There are three things that this discovery, considered as a whole, says with some clarity.

The first is that the history of the English language is also, in part, an Italian history. Not in the trivial sense that a manuscript happens to be found in Rome, but in the deeper sense that the transmission of this text — its survival, its form, the philological choices made in its regard — passed through a ninth-century Emilian scriptorium. The monks of Nonantola who copied Bede’s Historia Ecclesiastica and chose to include the Old English verses of the cowherd Caedmon in the body of the text made a decision, and that decision had consequences for textual transmission. English literature, at its documented point of origin, owes a debt to Carolingian Benedictine Italy.

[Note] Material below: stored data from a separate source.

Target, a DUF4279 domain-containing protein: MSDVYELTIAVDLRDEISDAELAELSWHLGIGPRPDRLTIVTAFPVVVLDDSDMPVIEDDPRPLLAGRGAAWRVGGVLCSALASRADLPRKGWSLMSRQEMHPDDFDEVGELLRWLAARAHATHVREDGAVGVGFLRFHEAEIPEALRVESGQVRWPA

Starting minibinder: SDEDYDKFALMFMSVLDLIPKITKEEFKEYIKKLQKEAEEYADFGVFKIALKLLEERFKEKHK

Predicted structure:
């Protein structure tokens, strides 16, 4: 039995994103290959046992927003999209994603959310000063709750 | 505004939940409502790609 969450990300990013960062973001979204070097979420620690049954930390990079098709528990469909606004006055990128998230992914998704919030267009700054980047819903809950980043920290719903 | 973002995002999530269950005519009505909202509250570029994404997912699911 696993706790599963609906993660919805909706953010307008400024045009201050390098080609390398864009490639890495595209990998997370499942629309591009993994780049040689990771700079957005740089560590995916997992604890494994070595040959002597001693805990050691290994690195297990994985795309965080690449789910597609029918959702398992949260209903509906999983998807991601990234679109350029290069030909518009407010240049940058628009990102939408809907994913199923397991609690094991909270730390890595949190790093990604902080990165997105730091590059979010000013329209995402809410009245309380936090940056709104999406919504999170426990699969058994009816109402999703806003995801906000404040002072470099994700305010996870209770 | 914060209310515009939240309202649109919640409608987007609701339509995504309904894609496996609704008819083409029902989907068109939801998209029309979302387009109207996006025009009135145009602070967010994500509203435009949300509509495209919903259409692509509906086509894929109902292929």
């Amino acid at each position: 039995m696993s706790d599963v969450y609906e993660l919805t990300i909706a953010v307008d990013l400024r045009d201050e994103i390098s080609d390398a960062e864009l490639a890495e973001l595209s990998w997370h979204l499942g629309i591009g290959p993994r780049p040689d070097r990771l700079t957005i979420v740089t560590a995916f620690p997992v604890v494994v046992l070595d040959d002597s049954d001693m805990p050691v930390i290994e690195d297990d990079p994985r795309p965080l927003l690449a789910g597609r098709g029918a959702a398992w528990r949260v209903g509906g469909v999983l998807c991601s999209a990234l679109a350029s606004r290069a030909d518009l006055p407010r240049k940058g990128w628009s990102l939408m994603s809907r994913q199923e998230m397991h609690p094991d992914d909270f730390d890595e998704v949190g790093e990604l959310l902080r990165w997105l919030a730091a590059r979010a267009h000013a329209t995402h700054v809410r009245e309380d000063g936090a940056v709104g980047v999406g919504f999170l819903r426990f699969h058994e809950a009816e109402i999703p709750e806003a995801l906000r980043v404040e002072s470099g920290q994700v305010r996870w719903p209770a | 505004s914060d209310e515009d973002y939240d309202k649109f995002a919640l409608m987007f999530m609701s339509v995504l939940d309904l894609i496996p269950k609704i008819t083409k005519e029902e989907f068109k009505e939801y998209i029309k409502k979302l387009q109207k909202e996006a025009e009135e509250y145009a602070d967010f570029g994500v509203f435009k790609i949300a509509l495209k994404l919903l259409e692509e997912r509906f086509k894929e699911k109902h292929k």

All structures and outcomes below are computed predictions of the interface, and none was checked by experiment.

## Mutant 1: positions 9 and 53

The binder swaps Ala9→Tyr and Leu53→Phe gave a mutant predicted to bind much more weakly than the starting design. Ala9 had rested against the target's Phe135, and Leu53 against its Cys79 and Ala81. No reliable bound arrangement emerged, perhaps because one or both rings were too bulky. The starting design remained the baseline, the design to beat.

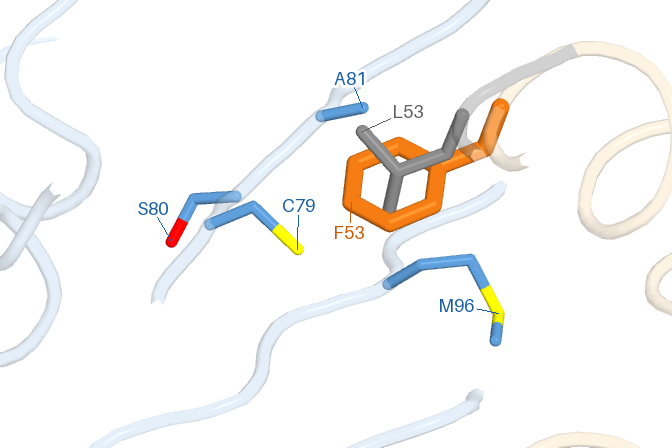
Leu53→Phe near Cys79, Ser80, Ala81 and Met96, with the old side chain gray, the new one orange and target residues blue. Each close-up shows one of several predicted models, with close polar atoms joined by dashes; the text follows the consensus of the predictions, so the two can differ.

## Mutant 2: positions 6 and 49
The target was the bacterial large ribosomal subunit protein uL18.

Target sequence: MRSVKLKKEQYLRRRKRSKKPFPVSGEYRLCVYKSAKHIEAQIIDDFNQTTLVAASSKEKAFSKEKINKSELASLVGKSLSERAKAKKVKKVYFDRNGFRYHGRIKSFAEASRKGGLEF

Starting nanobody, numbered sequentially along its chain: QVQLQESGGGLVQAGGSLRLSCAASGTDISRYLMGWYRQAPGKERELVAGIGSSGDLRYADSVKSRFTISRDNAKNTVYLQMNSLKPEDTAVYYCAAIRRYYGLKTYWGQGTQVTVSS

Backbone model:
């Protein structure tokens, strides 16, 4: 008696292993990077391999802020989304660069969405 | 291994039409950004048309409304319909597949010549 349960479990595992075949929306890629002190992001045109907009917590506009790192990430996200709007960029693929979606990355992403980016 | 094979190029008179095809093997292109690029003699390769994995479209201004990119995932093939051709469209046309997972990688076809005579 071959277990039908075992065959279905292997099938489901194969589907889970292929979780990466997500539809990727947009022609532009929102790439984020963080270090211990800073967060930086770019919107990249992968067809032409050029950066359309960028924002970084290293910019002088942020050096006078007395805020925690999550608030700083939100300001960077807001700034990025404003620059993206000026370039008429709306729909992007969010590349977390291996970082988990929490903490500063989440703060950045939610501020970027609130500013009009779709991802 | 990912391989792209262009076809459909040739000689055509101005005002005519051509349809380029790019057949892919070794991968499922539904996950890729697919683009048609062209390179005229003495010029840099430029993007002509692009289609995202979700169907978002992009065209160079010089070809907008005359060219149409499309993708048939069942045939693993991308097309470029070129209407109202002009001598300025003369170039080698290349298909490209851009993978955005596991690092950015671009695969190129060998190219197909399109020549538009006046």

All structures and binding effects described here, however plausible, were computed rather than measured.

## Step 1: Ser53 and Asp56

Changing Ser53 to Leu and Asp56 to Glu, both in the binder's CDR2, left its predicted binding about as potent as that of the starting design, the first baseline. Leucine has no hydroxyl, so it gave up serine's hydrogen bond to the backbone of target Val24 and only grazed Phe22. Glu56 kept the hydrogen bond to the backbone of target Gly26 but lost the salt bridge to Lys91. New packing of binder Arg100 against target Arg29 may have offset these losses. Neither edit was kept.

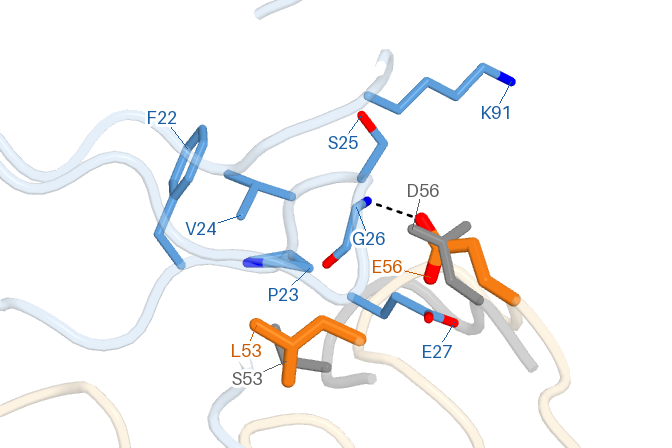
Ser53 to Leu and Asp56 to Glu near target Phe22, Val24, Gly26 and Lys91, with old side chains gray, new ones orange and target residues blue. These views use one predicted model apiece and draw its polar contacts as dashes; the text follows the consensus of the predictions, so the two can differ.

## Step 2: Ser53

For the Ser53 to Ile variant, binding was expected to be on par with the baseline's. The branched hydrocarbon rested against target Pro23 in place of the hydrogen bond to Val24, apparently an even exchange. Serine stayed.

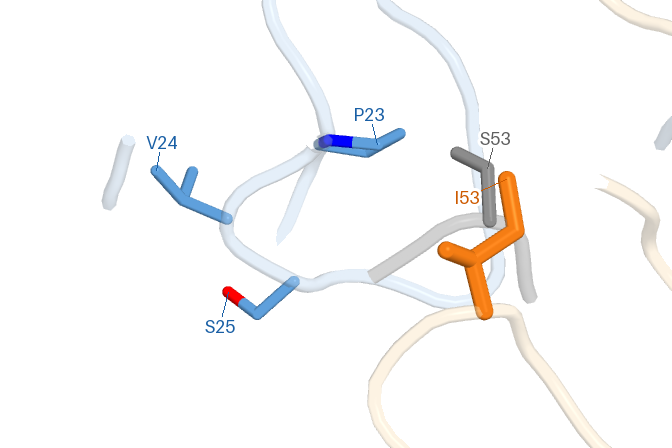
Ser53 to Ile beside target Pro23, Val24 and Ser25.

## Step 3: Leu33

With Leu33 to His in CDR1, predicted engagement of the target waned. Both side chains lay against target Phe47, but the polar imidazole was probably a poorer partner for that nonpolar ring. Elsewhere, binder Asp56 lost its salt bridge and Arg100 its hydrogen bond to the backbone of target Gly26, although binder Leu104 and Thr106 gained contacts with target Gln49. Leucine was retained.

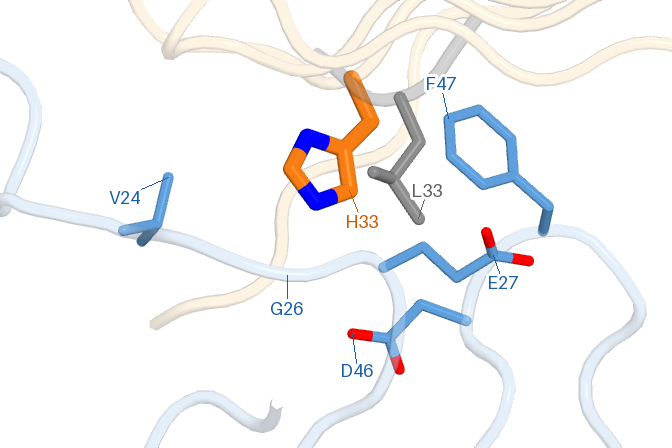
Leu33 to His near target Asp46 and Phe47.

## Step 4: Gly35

The second is that the history of literature is always, in large measure, a history of what has been preserved by chance. The Roman manuscript was believed lost. No one knew it contained that specific copy of Caedmon’s Hymn, nor that Easter sermon inserted by error between Book I and Book II. Its rediscovery depends on a chain of circumstances: the abbey that preserves it, the transfer to Rome, the Napoleonic theft, the maniacal acquisitiveness of an English bibliophile, the auctions of his collection a century after his death, a Swiss bibliophile, an Austrian-born New York bookseller, an Italian library that acquires it in the 1970s, and finally the digitisation that returns it to the one who was looking for it. Every link in that chain might not have been there. The heritage we possess is a wreck, not an ordered archive: it is what has escaped dispersal, fire, the antiquarian market, indifference. Awareness of this accidental character should accompany any claim about the ‘origin’ of a literary tradition.

The third is perhaps the hardest to formulate, but worth attempting. The story of Caedmon, as Bede tells it, is the story of someone who composes in a language that the cultural system of his time considers second-order. Latin was the language of writing, theology, history: the vernacular was speech, the oral, what was not worth fixing on parchment. And yet those nine lines survived, and the Roman copy — with the Old English text in the body of the manuscript and not at its margins — testifies that there was already, in the ninth century, someone who thought they were worth preserving in that way, with that dignity. Marginality, even textual marginality, is not always the fate of those who begin outside the system.

Nine lines written by someone who did not even know how to sing, in a language no one thought worth preserving, on a parchment that has crossed twelve centuries, an Emilian abbey, a Roman basilica, a Napoleonic theft, an English collection, a Swiss one, a New York bookseller. They are still here. They continue to be read.